Your Child's Mind Is Not Their Turf

Wednesday, April 23, 2014

An editorial in the New York Post warns of the "tyranny of the organic mommy mafia", and introduces a book by one Julie Gunlock titled, From Cupcakes to Chemicals: How the Culture of Alarmism Makes Us Afraid of Everything and How to Fight Back. That author calls this new "mafia", "an outgrowth of helicopter parenting" [link added], although I'm inclined to say that it's just a variant. And that cultural phenomenon is just a manifestation of the precautionary thinking that permeates modern culture.

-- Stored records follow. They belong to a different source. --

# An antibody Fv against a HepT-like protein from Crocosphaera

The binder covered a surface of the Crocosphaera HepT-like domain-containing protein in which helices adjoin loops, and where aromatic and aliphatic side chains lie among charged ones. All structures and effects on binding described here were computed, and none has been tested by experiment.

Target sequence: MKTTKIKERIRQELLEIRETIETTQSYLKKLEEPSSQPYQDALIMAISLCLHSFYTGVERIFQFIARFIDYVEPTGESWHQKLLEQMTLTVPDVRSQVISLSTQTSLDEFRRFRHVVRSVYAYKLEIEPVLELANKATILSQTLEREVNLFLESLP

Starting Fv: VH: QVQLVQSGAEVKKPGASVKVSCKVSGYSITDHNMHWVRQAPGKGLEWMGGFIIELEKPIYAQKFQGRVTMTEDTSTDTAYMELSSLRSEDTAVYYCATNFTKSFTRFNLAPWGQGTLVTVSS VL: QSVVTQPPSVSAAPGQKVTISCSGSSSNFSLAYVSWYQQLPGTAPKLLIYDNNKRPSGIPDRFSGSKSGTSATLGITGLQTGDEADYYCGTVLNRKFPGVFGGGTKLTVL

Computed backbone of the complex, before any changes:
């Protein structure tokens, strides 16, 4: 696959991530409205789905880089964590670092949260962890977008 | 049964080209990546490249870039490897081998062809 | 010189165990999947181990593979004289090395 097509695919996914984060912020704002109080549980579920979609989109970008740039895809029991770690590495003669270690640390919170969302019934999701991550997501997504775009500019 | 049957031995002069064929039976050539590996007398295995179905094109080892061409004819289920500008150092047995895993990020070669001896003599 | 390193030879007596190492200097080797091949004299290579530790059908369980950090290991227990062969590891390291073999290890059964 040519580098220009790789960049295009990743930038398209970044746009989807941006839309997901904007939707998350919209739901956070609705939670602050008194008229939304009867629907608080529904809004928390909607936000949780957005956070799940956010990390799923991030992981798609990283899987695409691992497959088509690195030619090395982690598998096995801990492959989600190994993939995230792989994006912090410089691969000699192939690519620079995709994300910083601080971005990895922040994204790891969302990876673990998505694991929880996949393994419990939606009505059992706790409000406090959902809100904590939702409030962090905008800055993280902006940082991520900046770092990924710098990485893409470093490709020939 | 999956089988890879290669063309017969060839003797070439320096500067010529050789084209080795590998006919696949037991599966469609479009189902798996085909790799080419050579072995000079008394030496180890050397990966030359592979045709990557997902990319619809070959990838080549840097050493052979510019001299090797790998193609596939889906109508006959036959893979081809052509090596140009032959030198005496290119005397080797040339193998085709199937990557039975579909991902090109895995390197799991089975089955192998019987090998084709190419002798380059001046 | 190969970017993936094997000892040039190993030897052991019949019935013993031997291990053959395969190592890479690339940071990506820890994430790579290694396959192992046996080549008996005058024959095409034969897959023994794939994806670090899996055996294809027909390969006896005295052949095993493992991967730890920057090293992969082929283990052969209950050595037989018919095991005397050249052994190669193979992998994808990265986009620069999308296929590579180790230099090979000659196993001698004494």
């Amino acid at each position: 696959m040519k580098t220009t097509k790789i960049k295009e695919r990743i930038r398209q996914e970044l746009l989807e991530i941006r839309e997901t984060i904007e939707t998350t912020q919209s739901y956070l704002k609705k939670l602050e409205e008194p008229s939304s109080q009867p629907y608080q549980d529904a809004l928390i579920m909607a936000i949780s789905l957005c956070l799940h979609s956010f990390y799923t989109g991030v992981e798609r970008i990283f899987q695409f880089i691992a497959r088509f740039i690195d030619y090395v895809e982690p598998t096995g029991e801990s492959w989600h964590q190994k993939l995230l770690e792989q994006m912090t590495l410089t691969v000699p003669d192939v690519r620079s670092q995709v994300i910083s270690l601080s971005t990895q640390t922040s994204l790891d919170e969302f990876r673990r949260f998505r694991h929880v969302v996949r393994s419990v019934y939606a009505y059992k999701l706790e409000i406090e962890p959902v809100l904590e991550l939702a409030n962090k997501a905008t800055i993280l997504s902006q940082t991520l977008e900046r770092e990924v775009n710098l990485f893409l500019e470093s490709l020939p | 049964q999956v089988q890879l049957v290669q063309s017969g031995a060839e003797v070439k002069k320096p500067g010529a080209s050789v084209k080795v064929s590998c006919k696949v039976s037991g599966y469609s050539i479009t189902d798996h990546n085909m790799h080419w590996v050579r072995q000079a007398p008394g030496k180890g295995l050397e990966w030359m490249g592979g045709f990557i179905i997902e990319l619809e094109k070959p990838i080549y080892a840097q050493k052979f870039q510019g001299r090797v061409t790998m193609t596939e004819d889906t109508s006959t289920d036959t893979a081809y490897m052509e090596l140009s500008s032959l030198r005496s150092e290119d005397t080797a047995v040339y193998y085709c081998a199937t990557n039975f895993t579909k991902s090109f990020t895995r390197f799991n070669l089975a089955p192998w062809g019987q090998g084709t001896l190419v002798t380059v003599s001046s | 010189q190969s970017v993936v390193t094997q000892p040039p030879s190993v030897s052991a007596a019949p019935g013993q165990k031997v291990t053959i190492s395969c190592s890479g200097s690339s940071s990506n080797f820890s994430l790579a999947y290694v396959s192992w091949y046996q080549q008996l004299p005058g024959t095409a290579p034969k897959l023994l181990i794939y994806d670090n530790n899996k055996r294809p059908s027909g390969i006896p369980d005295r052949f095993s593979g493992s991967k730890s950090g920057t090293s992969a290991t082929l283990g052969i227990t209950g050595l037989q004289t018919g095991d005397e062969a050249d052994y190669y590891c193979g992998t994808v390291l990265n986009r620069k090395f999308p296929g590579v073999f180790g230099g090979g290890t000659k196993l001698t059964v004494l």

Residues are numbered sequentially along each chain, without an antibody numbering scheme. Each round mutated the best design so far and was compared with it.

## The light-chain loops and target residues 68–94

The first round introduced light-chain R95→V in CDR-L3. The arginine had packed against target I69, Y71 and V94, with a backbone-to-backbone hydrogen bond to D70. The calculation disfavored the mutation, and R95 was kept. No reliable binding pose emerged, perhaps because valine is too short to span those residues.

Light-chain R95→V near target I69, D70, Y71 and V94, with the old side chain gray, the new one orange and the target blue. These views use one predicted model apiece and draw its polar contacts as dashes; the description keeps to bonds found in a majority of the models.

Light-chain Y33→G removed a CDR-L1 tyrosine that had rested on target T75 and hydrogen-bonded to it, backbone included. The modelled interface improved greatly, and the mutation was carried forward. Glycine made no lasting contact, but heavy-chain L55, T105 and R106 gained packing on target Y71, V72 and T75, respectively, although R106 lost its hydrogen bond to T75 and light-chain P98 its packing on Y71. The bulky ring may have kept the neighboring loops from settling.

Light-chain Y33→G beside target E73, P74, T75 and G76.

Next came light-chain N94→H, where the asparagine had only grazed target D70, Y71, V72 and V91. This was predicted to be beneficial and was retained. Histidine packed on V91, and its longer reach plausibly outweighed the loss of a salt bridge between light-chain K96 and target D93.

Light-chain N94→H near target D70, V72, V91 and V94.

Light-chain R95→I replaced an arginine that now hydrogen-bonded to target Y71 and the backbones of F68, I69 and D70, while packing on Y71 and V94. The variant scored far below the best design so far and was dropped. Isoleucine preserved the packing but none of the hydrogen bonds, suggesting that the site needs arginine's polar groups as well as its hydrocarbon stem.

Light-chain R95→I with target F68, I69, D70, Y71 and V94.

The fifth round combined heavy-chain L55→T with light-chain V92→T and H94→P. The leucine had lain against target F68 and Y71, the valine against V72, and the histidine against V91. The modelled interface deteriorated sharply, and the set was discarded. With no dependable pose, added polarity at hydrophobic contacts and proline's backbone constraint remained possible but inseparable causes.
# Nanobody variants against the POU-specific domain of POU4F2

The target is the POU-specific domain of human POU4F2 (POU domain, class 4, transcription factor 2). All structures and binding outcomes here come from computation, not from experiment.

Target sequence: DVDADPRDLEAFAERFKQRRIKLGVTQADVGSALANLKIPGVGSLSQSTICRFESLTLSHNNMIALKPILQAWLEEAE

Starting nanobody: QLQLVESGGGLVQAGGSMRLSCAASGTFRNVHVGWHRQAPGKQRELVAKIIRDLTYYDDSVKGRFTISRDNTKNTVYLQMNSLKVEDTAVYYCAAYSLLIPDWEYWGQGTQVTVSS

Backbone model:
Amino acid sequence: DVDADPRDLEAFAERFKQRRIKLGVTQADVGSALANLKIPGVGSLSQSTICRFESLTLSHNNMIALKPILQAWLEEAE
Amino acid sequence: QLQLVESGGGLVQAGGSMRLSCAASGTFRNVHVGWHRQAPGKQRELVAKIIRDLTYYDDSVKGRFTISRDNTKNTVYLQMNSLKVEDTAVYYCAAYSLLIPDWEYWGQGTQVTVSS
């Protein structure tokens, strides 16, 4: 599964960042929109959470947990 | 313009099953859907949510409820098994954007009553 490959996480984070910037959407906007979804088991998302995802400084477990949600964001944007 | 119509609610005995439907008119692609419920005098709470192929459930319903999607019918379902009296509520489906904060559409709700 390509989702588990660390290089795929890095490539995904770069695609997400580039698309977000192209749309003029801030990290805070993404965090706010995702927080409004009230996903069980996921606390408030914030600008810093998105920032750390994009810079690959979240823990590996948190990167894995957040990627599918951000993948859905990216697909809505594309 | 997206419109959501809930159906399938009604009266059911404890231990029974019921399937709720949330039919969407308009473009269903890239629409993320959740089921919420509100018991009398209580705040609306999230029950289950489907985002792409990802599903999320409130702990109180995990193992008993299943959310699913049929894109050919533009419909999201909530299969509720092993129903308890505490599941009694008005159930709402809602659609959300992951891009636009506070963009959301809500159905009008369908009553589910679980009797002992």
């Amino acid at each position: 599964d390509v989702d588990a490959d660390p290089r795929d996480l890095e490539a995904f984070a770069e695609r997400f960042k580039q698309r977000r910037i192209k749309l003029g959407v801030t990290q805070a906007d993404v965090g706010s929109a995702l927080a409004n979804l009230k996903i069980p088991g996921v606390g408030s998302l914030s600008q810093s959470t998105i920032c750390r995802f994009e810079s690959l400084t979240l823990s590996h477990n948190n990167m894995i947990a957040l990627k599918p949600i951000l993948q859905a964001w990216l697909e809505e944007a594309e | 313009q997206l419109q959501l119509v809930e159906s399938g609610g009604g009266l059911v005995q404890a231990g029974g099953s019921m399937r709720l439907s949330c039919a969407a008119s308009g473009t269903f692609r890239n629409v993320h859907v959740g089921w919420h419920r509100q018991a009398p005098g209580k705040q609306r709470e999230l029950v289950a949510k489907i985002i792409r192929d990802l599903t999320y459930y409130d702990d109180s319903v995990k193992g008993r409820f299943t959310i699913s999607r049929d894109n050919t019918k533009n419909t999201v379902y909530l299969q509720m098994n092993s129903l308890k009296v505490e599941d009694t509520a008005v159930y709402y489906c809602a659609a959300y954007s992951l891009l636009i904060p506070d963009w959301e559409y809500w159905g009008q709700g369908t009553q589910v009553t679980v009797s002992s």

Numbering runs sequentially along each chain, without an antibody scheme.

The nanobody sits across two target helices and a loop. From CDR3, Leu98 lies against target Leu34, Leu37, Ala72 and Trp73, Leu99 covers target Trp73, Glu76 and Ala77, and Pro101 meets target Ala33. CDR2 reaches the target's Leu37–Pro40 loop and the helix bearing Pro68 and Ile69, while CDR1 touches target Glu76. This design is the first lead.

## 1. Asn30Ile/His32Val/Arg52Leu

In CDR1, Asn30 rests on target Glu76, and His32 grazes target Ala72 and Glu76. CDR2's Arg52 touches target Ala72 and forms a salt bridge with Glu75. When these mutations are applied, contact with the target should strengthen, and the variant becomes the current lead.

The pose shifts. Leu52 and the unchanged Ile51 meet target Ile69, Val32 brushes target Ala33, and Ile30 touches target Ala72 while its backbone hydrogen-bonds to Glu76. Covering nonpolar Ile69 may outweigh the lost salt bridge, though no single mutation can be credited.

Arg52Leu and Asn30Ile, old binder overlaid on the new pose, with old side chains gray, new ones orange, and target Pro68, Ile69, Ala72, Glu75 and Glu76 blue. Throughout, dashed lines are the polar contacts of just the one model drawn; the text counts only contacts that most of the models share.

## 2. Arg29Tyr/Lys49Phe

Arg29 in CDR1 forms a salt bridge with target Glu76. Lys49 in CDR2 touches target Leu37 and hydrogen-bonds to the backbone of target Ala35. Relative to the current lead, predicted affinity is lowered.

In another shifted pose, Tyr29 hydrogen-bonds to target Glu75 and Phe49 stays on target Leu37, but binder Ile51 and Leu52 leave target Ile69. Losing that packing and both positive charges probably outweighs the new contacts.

Fortunately, since my wife and I haven't been in any one location for more than a year and a half with our kids, and they're too young to attend school or interact deeply with other kids, I haven't encountered more than a whiff of this so far. But I have whiffed, thanks to an old friend of ours who was also in Boston while we were there, and has a school-aged kid.
She once told us about the meddlesome parent of one of her daughter's classmates coming over and basically telling her that her daughter had to be friends with hers, as if the kids' actual wishes were irrelevant. Our friend politely, but firmly, told the other parent that her daughter was going to get to pick her own friends and she would be behind her choice. Upon telling us about this, she also was clear that this kind of behavior was not unusual coming from the other parents in her affluent suburb. Oh, boy!

I'm tempted to buy the book, but it is new enough to have only a handful of customer reviews on Amazon so far. (Both the highest-rated positive and negative reviews were rated helpful by only twelve readers -- and the negative review was both brain-dead and down-rated by five times as many people.) I react to meddling pretty much the way my friend does, and I am not easy prey for alarmist fads: My interest in the book is more in the vein of cultural activism. Now that there seems to be a backlash forming to precautionary thinking, how effective might it be? Does Julie Gunlock indeed know how to fight back -- or is she like too many other conservatives, with her heart in the right place and her wit quick in ludicrous situations, but unaware of the deeper problems that make such silliness even possible?

One thing is clear to me: Part of fighting back is making sure both that one's kids learn how to think for themselves and that they know not to confuse conformity -- neither with the passive herd nor those focused on riding that herd -- with objectivity.